来源:南方周末|记者:潘轩 (2024-05-09 09:22) 5998134

  写作时,就像一个人跳入海中,看不到彼岸,身边是无限扩大的水面,不知道什么时候可以从哪里上岸。

  他差不多快要接受被老天爷放弃的命运了,觉得自己已经不能写了,那段时间,他出去开会、参加活动,一切如常,外人看不出来,只有他自己和家人知道,每天到底有多沮丧。

  “哪有什么虚构不虚构,你得负责任,你得承担那个世界。”


  小说家毕飞宇讲起一件关于写作的旧事。

  1988年,他独自登上了一艘渔船,准备出海去。他的脑海里装着一个小说的雏形,情节还不完善,但发生背景已经确定,设定在茫茫的大海上。毕飞宇在苏北平原长大,对大海的真实质地缺乏感性认识,“唯一知道的就是(很多)水,很大”。年轻的小说家讲求严谨,认为小说里,“有些东西是不能错的”。他托了多道关系,最终在大年初六这天,在狭小的渔船上得到一张铺位。

  小说让他第一次抵达日常经验之外的世界。

  渔船载重17吨,在茫茫大海里微不足道地摇晃。他的确看到了远超陆地上分辨率的景观。比如海鸥,在渔船上仅距离他四五米远,能清楚看到它们鹅黄色的嘴角;因为船身摇晃,没有一个渔民的门牙是完整的,都被撞断了;在船上,水装在铁罐中,喝起来有一股铁锈味道,“喝不进去,一喝就吐”。

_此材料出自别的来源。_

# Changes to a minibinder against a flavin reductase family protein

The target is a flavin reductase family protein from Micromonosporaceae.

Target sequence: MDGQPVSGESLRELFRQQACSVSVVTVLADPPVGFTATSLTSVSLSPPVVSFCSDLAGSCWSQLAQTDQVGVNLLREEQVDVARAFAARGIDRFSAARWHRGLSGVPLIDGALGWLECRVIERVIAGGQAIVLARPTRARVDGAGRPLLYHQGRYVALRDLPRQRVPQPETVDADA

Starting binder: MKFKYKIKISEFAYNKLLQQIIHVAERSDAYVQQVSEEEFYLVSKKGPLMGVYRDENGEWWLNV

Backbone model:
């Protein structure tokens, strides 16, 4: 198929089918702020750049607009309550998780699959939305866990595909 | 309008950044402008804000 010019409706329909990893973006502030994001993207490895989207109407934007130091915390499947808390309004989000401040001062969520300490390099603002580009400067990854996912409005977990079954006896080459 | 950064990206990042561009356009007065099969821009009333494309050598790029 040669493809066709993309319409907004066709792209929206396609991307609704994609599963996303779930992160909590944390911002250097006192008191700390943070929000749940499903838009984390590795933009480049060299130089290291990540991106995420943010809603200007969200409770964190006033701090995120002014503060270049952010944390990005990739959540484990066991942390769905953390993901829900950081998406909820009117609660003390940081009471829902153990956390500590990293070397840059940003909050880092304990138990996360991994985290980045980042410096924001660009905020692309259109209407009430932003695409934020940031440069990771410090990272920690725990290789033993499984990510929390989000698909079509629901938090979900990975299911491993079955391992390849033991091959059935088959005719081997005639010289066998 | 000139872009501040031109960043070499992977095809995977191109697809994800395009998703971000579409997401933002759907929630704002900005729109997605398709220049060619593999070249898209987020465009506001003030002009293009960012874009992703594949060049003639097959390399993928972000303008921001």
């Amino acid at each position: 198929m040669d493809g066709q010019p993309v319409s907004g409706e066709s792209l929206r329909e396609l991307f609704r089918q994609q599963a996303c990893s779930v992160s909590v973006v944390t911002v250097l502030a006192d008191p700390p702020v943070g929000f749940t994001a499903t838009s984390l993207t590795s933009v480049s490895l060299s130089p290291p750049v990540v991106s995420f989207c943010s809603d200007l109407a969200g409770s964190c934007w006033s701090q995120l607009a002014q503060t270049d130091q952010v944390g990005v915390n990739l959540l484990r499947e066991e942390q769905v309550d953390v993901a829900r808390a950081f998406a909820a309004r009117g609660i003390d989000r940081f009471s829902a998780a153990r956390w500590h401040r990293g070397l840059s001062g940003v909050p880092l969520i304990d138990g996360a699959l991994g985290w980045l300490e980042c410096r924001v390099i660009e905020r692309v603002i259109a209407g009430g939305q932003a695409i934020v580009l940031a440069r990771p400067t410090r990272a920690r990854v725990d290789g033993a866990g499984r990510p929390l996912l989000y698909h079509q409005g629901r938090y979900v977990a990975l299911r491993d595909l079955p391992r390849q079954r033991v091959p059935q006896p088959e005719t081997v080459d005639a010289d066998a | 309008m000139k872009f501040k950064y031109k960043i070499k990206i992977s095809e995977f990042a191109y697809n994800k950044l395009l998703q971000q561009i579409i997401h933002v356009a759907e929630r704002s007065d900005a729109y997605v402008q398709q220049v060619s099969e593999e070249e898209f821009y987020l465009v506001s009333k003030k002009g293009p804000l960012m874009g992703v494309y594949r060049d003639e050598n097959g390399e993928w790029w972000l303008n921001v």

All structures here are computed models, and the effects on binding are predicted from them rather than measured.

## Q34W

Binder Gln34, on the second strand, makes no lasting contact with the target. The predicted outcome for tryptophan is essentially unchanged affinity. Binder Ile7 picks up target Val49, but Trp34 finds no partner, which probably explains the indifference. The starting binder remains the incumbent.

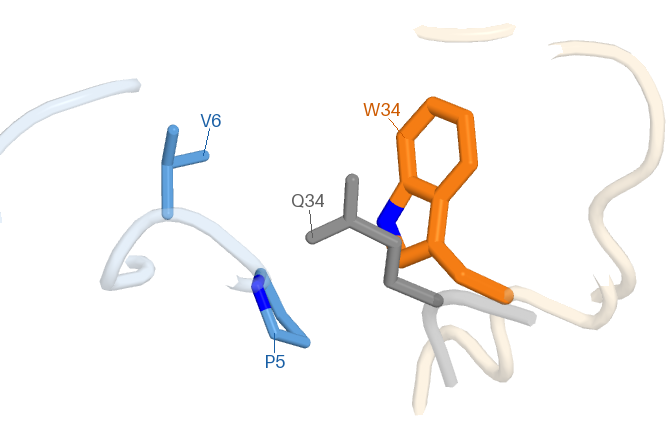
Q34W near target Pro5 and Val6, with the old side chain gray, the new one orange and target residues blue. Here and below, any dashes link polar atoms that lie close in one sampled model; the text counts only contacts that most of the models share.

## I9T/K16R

  他换得了虚构世界的真实,但也在自己生存的真实世界里,吃了一番苦头。

  第二次采访的这天上午,他几乎是滔滔不绝,将那段经历的每个细微感触都和盘托出。在海上煎熬的11天,是胃里翻江倒海的11天,他从上船一直晕乎乎吐到下船。

  “在海上,脑袋无限开放,而身体无限痛苦,晕船最晕的时候,你睡不着的,脑袋灵活得不得了,四通八达,每时每刻你脑袋里面都是一堆乱码。”他说,“你不在那儿漂一下,对生命的脆弱、渺小和无助,你逮不住。”

  海上的漂游,恰恰类似于他写作时的状态。

  那是一种复杂的感受。神圣感和恐惧感并驾齐驱,同等强烈。他形容,写作时,就像一个人跳入海中,看不到彼岸,身边是无限扩大的水面,不知道什么时候可以从哪里上岸。“你觉得这个东西一定会有意思,要把标题打下来,有两三行必须要写下来的时候,同时你也会觉得,哪一天才能写完啊,很害怕。”《推拿》写了13个月,其中5个多月都因为收不了尾而搁置在那儿,他甚至动过放弃的念头;2023年出版的新作《欢迎来到人间》折磨他更久,在“海里”泡了十多年,才终于湿漉漉地上岸。

  转瞬即逝的灵感,是他得以依凭的那根浮木。

  年轻时,毕飞宇常在枕边放本笔记本,开车时也随身携带,灵感在午夜登门造访,睡梦中的他来不及开灯,拿笔记下。有时,因为字迹潦草,字压着字,再也难以辨识,他会陷入深深的沮丧。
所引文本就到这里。